━━━ PROVIDED DATA

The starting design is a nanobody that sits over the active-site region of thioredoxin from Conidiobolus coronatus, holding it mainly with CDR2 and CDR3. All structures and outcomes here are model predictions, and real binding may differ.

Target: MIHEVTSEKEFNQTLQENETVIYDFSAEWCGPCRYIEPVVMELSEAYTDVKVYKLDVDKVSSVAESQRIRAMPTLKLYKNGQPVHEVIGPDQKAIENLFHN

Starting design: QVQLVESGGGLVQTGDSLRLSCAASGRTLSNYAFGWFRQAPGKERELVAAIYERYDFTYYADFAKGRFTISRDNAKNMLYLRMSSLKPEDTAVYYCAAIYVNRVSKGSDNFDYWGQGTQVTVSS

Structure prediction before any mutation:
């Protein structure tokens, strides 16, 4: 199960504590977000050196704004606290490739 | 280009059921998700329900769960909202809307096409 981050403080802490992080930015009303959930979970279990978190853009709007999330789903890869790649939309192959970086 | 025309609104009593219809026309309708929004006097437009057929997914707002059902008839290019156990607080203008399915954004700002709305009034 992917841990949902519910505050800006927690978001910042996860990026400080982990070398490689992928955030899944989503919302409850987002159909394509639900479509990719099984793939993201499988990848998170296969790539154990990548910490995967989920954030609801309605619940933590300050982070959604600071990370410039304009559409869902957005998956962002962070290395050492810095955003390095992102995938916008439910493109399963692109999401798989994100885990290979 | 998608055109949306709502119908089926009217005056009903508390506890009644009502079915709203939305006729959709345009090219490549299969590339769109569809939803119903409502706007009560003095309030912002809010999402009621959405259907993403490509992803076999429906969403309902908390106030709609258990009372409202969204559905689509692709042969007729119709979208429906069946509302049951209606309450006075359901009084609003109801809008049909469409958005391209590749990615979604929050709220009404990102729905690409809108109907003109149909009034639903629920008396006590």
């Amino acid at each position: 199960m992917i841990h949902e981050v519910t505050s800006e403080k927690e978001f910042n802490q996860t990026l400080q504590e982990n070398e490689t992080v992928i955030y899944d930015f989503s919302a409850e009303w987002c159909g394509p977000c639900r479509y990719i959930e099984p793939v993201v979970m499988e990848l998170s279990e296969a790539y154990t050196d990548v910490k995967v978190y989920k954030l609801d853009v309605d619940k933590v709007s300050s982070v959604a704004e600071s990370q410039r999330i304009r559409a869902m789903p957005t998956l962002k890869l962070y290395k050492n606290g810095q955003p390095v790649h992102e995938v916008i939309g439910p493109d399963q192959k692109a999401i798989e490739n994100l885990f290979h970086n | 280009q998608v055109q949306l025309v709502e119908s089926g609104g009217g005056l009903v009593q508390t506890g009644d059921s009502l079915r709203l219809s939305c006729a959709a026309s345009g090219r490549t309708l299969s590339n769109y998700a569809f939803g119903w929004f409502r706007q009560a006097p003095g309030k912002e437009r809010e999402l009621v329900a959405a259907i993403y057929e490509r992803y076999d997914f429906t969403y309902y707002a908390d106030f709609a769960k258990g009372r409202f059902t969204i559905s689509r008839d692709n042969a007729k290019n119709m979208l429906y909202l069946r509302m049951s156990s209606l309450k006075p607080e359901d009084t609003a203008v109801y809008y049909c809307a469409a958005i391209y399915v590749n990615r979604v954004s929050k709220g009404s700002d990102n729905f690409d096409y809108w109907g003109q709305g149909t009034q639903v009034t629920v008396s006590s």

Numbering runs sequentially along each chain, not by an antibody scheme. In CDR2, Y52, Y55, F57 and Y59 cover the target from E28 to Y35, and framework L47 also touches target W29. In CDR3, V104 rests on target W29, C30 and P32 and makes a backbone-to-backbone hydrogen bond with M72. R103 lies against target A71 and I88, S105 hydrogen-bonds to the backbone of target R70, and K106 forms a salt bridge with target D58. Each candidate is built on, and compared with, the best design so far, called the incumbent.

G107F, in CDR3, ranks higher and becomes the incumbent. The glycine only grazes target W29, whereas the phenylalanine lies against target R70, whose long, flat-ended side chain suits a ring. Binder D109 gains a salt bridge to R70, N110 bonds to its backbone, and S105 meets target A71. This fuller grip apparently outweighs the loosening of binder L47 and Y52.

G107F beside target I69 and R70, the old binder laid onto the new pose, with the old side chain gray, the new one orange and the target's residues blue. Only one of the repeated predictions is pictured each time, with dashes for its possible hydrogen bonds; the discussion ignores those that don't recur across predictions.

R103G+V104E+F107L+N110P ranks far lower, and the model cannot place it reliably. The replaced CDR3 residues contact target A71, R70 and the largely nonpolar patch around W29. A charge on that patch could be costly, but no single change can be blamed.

━━━━━━

- AIM OF THE EXERCISE:
Go through the entries above and copy each line with "ranks" in it.

- TASK ANSWER:
G107F, in CDR3, ranks higher and becomes the incumbent. The glycine only grazes target W29, whereas the phenylalanine lies against target R70, whose long, flat-ended side chain suits a ring. Binder D109 gains a salt bridge to R70, N110 bonds to its backbone, and S105 meets target A71. This fuller grip apparently outweighs the loosening of binder L47 and Y52.
R103G+V104E+F107L+N110P ranks far lower, and the model cannot place it reliably. The replaced CDR3 residues contact target A71, R70 and the largely nonpolar patch around W29. A charge on that patch could be costly, but no single change can be blamed.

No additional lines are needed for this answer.